Connor had been thinking a lot about Olivia since their unexpected reunion this morning. Hard not to, since his daughters had chattered nonstop about her all the way home from the park.
She’d certainly made an impression on them.
The image of Olivia’s eyes crinkling around the edges when she smiled at them still hovered in the back of his mind.
“Hey, kiddo.” Ryder tugged on Megan’s ponytail, the only hairstyle Connor had mastered in his four years of solo parenting. “No need for tears. Your housekeeper’s going to live. She just busted up her knee.”
Connor tried not to groan at the description. “How badly busted up are we talking?”
“Broken kneecap, torn ACL. The orthopedic surgeon is with her now. He’s suggesting immediate surgery.”
Translation: months of recovery time.
The girls’ summer break had barely begun.

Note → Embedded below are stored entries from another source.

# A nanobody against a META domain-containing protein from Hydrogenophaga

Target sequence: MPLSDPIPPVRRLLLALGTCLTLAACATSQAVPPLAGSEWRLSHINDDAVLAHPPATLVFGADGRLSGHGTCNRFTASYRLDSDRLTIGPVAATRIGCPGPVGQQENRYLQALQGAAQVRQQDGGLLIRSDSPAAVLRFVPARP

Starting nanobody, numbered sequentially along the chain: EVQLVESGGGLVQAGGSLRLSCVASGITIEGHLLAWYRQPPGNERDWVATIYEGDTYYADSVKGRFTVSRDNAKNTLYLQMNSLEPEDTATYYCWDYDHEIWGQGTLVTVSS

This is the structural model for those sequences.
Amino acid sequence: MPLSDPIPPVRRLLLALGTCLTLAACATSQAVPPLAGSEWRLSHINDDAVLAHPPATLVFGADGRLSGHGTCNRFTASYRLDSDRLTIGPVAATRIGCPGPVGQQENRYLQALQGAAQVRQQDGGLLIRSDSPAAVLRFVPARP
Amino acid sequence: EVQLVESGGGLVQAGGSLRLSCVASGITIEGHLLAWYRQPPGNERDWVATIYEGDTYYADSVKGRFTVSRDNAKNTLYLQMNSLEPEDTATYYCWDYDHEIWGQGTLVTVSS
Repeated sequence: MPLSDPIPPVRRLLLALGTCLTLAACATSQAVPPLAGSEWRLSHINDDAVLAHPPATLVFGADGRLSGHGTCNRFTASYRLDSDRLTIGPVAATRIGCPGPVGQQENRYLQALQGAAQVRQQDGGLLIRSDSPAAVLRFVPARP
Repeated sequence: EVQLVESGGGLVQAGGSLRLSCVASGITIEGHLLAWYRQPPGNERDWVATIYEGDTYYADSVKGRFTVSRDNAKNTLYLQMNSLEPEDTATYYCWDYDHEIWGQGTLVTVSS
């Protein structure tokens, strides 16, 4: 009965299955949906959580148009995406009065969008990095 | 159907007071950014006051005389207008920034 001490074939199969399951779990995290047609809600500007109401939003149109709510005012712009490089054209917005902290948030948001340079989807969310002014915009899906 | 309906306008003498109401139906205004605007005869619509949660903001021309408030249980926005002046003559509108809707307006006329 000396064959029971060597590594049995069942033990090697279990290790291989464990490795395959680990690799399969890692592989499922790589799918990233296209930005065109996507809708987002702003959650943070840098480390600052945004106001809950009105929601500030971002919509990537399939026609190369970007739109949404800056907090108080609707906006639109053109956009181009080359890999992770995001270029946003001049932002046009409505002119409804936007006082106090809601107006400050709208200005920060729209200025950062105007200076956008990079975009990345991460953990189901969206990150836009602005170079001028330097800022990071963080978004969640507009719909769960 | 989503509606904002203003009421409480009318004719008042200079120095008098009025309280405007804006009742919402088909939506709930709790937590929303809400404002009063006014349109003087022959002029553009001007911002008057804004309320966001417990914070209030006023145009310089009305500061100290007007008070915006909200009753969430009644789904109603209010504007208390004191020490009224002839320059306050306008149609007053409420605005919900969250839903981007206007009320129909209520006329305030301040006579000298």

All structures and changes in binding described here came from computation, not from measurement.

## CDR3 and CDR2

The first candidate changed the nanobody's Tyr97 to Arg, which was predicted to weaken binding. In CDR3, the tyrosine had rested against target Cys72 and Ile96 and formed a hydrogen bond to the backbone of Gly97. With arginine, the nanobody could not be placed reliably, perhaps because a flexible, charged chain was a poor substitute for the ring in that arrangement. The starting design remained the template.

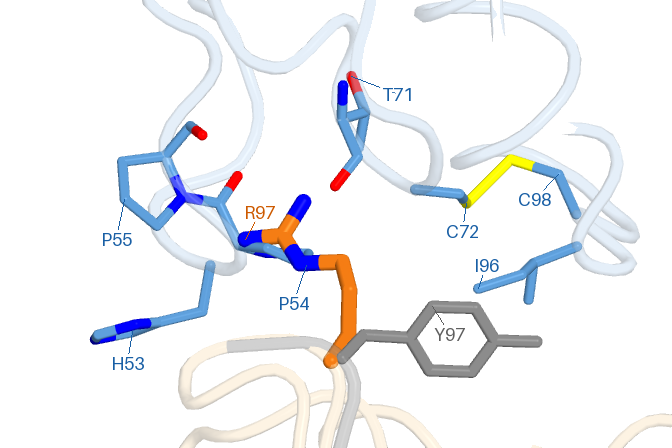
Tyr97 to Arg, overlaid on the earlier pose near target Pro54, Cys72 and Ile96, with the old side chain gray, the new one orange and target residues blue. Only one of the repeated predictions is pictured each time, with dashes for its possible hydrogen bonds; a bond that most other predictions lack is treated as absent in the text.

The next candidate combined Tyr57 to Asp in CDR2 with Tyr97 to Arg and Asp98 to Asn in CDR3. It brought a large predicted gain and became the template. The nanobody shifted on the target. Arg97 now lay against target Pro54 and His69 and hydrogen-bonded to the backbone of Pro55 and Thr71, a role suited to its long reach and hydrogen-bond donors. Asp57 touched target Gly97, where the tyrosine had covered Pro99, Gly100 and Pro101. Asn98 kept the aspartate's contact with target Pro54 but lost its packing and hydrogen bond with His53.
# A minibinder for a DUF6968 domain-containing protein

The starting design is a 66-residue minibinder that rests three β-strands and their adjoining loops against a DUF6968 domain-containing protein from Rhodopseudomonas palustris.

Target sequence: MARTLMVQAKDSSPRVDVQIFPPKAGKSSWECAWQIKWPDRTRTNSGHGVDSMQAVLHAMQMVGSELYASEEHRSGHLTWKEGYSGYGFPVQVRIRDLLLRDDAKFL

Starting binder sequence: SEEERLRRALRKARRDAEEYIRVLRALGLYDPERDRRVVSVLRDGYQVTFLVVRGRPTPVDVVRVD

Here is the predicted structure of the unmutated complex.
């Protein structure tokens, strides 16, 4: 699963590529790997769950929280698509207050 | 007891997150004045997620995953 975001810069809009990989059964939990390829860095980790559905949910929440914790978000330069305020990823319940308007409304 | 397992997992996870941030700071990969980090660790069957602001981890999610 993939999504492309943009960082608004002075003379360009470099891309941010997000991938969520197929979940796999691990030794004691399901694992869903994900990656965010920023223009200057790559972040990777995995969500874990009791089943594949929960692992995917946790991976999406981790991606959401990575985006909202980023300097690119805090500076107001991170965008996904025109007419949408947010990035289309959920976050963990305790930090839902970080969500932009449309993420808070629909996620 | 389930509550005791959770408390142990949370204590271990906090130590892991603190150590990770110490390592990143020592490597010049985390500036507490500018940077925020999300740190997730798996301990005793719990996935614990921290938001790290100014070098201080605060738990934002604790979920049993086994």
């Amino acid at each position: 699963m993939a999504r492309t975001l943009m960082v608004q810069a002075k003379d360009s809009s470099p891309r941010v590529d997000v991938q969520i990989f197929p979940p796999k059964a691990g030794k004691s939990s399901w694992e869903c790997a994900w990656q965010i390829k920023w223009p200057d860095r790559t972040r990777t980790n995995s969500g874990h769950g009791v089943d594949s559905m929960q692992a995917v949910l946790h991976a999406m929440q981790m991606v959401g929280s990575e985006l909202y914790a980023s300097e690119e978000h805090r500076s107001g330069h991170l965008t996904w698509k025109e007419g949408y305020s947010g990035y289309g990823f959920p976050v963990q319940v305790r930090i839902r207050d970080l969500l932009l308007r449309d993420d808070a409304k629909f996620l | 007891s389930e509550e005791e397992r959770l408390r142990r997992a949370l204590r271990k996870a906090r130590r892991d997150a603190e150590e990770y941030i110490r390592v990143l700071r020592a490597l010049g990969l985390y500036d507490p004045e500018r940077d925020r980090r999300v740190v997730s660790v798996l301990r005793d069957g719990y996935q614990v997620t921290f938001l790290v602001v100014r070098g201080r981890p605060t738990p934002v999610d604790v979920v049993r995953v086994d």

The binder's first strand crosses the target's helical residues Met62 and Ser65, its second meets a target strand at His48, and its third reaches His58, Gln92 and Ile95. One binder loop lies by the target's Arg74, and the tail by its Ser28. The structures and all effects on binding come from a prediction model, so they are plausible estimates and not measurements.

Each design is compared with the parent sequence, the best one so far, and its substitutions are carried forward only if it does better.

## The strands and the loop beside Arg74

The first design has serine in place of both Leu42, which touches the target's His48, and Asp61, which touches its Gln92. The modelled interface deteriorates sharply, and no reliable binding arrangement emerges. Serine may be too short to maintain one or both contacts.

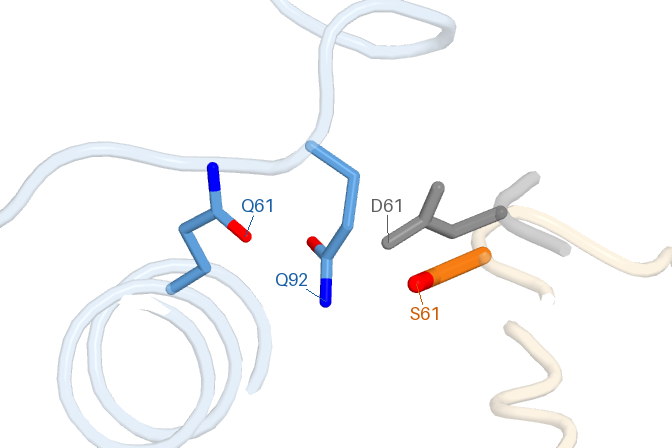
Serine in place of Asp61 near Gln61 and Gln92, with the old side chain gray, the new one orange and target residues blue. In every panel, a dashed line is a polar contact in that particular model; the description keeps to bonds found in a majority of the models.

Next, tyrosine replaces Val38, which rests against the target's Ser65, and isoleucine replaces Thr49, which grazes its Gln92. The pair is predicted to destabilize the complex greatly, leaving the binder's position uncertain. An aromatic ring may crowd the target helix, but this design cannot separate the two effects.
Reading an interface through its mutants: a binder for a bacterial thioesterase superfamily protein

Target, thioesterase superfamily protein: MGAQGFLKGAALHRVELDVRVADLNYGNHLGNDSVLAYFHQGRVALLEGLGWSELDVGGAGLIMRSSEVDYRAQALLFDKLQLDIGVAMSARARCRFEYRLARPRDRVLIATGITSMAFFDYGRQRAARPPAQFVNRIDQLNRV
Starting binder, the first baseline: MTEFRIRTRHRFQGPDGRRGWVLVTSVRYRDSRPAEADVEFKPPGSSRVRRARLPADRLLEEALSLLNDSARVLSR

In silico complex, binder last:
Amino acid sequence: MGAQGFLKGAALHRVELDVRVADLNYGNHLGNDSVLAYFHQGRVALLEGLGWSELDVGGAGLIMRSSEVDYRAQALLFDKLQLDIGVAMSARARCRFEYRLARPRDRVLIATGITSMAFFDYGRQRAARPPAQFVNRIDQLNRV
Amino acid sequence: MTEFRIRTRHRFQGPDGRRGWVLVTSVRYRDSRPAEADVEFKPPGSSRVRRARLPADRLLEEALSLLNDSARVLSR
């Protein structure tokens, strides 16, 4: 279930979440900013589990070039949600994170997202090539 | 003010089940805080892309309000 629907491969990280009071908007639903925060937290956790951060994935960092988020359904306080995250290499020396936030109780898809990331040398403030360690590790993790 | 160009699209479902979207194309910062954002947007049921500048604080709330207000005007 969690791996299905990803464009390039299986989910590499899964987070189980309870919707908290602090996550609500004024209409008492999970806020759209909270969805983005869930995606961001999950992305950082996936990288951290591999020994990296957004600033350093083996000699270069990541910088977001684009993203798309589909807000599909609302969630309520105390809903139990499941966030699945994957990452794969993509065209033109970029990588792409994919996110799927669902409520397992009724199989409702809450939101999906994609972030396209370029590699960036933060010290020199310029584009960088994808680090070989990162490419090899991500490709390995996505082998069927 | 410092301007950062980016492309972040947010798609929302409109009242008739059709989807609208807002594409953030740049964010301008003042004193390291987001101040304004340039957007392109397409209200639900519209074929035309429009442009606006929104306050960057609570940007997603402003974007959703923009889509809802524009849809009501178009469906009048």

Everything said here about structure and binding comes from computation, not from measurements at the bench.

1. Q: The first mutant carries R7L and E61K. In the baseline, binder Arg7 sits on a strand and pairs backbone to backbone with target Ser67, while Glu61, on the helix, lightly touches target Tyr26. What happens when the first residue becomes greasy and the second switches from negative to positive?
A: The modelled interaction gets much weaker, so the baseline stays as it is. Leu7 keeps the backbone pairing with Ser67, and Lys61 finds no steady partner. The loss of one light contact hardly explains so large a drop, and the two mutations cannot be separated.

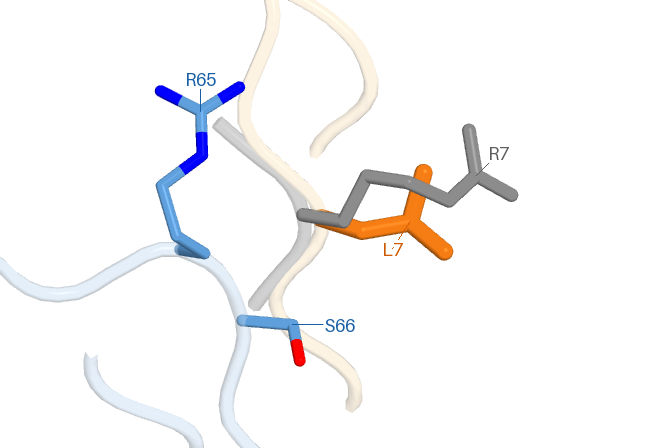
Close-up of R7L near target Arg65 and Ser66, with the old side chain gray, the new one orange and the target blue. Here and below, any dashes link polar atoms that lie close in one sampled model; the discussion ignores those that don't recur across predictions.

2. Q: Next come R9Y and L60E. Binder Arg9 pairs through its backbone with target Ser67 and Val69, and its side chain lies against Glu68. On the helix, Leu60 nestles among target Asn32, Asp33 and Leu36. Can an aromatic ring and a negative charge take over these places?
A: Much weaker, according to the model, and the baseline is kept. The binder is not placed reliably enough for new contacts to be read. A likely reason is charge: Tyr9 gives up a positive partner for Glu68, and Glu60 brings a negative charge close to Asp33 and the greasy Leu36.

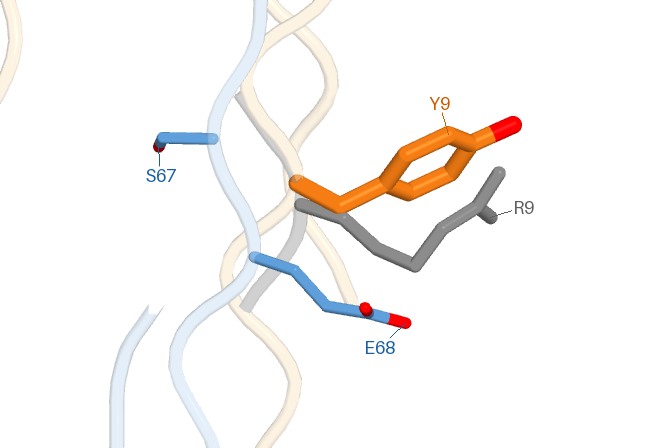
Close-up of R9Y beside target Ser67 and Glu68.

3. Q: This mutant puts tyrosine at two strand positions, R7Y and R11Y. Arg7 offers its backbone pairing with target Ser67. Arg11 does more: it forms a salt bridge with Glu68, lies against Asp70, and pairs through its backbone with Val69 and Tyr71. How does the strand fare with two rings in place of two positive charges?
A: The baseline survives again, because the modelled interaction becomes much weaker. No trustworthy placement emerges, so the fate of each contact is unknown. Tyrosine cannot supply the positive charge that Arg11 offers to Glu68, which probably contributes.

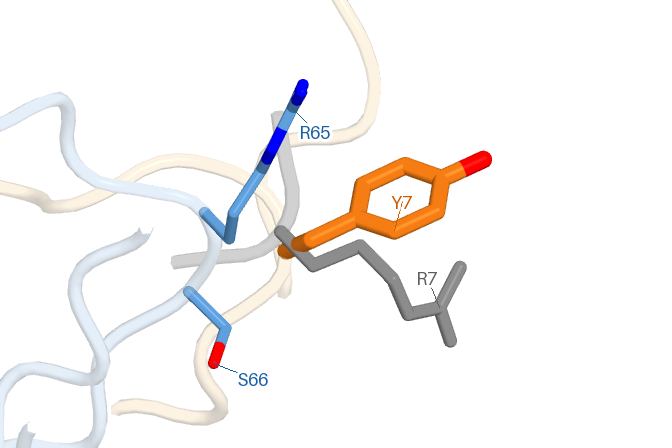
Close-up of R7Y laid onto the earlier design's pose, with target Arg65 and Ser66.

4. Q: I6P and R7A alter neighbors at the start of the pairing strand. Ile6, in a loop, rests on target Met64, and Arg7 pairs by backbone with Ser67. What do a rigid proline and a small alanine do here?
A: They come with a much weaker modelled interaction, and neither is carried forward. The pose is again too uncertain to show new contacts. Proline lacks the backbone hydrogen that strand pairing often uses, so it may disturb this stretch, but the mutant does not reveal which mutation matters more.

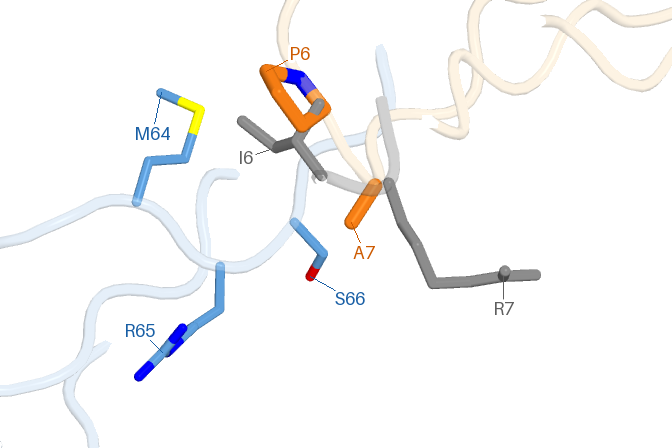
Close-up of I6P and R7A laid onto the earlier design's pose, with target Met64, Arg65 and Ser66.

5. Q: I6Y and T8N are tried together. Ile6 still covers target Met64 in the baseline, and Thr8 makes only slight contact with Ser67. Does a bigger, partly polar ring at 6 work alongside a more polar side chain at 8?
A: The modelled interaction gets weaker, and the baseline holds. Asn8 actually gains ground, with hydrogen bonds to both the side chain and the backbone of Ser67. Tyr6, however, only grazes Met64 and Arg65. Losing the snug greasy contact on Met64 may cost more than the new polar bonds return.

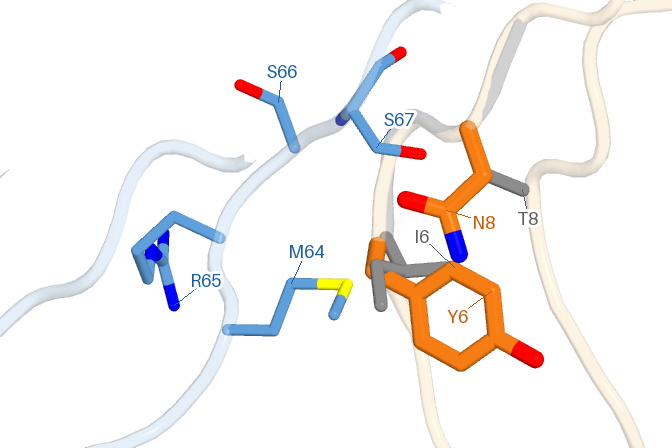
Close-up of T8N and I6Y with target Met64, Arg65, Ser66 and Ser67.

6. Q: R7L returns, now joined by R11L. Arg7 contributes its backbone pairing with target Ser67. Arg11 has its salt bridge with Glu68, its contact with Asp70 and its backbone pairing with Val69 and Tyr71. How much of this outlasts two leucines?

Connor stuffed his phone back in his pocket. “I’d like to see her now.”
Ryder hooked a thumb over his left shoulder. “Third room on the left.”
“Be right back.” He stayed only long enough to determine how Carlotta was feeling, promise he’d take care of any medical bills not covered by insurance and assure her she had a job when her knee healed.
As soon as he and the girls arrived home from the hospital, Connor went to work on his child-care dilemma. He made the first call to his sister Avery a recent college grad home for a few months before she started medical school in the fall.
She answered on the second ring. “Hey, bro. What’s up?”
After he explained the situation, she clicked her tongue in sympathy. “Ouch, poor Carlotta. Tell me what I can do to help.”
“Can you watch the girls tomorrow?”
“I can watch them all summer if necessary.”
“It won’t come to that.” He glanced out into the backyard. The twins were attempting to run off the puppy’s seemingly never-ending energy. Good luck with that.
“I mean it, Connor.”
“I know, Avery, and I appreciate it.” He tightened his hold on the phone. “But I promised you experience in the office before you start medical school, and I’m going to keep my word.”
Resolved to find a solution that would work for everyone, he ended the call.
Closing his eyes, he wiped the back of his hand across his mouth.